--- Data shown Enclosed Below ---

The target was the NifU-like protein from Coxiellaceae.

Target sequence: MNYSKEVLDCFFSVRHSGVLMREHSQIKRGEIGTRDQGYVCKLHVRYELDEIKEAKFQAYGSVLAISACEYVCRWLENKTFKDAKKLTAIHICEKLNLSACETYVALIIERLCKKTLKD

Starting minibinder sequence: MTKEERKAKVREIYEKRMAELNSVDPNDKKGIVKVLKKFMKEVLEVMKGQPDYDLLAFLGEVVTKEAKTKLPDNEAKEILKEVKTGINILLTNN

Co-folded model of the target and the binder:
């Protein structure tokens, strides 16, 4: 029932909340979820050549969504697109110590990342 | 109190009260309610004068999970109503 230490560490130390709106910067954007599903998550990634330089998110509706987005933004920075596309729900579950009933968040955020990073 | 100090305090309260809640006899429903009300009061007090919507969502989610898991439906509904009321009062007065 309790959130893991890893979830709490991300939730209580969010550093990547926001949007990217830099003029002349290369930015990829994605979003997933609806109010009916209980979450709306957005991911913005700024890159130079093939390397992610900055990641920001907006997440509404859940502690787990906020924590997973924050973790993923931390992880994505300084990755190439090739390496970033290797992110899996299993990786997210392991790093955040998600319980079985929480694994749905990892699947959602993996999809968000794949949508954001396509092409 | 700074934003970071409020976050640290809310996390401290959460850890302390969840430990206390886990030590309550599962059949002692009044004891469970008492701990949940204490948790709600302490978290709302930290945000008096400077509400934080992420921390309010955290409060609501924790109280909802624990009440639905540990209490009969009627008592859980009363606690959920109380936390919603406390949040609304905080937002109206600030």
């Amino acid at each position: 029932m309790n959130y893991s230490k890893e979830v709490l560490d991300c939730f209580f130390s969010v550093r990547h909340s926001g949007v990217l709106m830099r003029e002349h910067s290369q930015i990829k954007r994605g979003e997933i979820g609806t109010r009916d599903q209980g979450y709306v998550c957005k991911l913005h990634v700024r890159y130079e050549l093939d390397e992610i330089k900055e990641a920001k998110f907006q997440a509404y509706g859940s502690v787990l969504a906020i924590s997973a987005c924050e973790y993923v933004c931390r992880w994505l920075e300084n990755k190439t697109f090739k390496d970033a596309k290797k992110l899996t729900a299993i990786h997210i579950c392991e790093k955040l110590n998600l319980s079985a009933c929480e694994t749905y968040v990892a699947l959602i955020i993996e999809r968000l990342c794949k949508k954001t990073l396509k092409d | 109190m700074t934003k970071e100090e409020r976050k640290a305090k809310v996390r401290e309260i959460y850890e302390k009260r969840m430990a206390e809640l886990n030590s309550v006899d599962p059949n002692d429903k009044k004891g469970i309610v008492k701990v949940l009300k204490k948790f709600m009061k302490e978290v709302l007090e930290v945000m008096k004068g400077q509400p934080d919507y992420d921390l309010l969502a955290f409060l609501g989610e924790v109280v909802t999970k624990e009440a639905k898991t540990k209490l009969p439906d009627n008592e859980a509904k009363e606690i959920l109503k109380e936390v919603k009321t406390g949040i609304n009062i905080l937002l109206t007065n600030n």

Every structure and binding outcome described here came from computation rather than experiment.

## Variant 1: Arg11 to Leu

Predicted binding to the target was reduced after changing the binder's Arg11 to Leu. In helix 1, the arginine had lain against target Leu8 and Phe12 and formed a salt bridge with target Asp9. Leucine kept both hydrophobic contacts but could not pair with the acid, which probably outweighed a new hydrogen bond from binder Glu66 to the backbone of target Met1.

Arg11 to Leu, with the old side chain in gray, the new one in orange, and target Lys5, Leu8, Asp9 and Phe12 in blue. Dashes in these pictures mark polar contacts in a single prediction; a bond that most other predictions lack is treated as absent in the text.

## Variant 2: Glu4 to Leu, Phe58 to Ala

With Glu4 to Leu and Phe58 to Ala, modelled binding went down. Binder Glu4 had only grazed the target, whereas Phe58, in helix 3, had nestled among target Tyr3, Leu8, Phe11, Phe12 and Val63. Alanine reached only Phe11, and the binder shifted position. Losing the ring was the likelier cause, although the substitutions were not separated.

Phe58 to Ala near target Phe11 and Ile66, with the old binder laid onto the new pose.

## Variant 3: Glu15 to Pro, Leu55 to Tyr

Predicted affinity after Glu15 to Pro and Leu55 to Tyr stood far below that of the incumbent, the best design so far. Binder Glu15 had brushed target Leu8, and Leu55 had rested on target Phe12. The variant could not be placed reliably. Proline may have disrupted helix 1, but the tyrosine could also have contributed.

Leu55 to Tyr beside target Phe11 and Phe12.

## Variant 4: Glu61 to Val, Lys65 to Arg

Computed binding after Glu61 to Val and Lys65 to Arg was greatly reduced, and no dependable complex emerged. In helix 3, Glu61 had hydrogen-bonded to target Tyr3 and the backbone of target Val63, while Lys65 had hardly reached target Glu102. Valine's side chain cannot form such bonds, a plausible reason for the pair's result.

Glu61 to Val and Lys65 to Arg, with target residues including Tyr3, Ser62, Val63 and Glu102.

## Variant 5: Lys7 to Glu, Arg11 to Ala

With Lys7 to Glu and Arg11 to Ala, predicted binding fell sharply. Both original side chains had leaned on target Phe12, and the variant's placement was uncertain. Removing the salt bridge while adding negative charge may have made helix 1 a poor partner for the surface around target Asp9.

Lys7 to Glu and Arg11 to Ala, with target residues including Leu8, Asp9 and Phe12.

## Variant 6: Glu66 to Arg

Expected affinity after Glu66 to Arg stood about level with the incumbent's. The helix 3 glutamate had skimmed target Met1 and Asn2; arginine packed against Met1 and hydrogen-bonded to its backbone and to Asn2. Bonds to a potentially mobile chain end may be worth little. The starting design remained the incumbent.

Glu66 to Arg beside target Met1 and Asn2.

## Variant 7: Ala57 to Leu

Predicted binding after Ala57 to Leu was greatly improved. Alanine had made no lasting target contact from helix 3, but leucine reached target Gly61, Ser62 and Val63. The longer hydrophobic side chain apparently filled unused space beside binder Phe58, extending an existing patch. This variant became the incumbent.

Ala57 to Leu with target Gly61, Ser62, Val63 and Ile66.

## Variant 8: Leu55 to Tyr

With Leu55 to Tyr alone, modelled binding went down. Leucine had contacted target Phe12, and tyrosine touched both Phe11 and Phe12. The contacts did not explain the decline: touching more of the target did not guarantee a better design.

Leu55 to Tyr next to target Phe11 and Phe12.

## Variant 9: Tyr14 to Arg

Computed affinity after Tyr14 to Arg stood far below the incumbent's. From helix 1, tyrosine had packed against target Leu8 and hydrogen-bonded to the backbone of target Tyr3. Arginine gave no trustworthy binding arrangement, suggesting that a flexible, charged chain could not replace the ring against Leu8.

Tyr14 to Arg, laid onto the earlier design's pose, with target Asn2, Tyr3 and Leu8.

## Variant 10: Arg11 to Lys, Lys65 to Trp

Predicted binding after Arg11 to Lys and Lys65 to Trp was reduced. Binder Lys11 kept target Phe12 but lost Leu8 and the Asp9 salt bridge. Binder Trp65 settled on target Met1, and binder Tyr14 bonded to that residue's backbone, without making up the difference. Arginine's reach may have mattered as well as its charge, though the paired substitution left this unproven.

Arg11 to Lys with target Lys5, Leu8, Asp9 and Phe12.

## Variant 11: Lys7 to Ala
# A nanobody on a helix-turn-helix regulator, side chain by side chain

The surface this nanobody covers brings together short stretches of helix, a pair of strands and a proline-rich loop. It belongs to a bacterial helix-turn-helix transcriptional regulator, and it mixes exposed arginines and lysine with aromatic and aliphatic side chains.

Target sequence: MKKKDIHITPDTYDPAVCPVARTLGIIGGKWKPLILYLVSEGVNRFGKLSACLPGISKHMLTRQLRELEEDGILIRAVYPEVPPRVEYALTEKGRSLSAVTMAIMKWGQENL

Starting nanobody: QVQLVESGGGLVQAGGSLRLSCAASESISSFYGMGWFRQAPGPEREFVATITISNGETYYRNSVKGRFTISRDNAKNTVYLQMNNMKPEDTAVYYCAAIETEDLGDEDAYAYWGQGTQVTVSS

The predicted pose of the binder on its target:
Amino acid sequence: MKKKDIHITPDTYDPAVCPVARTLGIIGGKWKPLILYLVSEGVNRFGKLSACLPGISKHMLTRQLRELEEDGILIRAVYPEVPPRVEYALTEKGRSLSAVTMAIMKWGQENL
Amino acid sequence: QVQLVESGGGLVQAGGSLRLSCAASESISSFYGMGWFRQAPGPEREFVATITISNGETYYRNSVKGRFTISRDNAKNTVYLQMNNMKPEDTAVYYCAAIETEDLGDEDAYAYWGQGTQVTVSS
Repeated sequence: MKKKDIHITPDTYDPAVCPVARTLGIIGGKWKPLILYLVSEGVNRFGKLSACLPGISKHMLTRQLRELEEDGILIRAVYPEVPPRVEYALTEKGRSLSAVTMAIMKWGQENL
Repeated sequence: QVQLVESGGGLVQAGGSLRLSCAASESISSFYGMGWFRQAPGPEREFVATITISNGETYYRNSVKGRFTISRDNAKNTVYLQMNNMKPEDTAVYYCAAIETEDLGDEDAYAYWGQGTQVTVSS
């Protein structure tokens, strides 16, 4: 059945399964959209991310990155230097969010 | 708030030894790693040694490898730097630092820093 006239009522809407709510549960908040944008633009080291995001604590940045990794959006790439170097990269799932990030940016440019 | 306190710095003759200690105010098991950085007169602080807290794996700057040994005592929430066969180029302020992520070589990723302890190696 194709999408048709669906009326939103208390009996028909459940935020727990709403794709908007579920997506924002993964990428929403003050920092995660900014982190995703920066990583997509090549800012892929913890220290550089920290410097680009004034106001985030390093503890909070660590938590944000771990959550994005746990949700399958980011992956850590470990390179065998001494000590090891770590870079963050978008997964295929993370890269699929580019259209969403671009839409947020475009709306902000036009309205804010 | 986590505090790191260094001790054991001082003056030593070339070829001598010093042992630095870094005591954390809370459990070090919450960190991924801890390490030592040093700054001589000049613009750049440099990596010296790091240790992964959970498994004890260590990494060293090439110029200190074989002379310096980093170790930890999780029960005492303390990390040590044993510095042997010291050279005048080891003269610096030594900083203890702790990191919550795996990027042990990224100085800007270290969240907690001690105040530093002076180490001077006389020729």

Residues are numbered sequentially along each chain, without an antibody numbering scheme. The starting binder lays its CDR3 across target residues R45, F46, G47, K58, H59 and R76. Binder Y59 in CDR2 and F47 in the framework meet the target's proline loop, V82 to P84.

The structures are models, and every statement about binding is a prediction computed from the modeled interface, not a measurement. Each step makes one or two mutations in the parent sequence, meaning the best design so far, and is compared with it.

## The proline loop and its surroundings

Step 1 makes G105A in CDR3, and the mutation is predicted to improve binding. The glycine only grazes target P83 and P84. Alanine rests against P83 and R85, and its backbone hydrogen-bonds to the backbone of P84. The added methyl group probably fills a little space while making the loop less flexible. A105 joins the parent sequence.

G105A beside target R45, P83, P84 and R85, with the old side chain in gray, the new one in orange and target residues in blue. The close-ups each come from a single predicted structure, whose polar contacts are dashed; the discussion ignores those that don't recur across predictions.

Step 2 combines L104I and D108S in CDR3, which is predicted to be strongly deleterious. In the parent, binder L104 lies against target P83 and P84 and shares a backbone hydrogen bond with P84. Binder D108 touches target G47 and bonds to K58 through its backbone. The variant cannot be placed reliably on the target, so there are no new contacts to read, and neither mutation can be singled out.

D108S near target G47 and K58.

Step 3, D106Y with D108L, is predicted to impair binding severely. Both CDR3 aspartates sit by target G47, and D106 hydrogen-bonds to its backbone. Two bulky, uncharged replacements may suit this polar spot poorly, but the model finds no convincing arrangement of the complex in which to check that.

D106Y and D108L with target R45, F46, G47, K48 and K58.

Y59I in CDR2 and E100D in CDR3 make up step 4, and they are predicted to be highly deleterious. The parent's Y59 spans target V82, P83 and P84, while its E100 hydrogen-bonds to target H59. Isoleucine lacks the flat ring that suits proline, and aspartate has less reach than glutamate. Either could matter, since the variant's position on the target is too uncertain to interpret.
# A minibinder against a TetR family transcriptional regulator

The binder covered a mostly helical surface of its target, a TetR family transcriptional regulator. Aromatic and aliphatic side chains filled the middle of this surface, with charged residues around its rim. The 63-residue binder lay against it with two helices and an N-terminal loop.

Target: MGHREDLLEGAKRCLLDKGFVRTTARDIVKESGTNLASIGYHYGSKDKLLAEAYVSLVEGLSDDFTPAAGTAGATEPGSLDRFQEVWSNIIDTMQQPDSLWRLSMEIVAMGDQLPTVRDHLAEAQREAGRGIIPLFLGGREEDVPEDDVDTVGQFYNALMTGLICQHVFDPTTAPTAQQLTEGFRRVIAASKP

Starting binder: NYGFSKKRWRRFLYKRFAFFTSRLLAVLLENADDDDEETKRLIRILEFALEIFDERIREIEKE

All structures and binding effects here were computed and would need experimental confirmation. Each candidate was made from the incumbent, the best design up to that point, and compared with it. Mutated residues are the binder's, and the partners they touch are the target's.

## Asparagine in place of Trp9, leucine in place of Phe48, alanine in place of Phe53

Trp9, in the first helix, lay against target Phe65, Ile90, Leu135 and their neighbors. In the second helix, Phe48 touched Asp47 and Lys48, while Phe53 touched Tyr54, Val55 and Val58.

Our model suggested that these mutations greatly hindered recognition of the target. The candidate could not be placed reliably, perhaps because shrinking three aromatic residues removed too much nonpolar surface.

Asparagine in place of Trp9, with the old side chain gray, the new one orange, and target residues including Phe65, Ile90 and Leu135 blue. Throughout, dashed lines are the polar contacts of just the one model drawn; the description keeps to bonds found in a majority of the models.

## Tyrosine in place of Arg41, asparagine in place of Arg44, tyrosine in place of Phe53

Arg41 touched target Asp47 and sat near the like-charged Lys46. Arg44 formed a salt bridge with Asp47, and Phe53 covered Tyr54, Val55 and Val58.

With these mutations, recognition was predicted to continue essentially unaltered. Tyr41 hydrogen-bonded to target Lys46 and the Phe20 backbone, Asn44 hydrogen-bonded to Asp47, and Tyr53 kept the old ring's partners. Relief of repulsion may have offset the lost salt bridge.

--- End of Enclosed Data shown ---

### Task brief
I'd like an exact copy of the lines above, from the very first one through the line that contains "Co-folded model of", with nothing else added.

### Written solution
The target was the NifU-like protein from Coxiellaceae.

Target sequence: MNYSKEVLDCFFSVRHSGVLMREHSQIKRGEIGTRDQGYVCKLHVRYELDEIKEAKFQAYGSVLAISACEYVCRWLENKTFKDAKKLTAIHICEKLNLSACETYVALIIERLCKKTLKD

Starting minibinder sequence: MTKEERKAKVREIYEKRMAELNSVDPNDKKGIVKVLKKFMKEVLEVMKGQPDYDLLAFLGEVVTKEAKTKLPDNEAKEILKEVKTGINILLTNN

Co-folded model of the target and the binder:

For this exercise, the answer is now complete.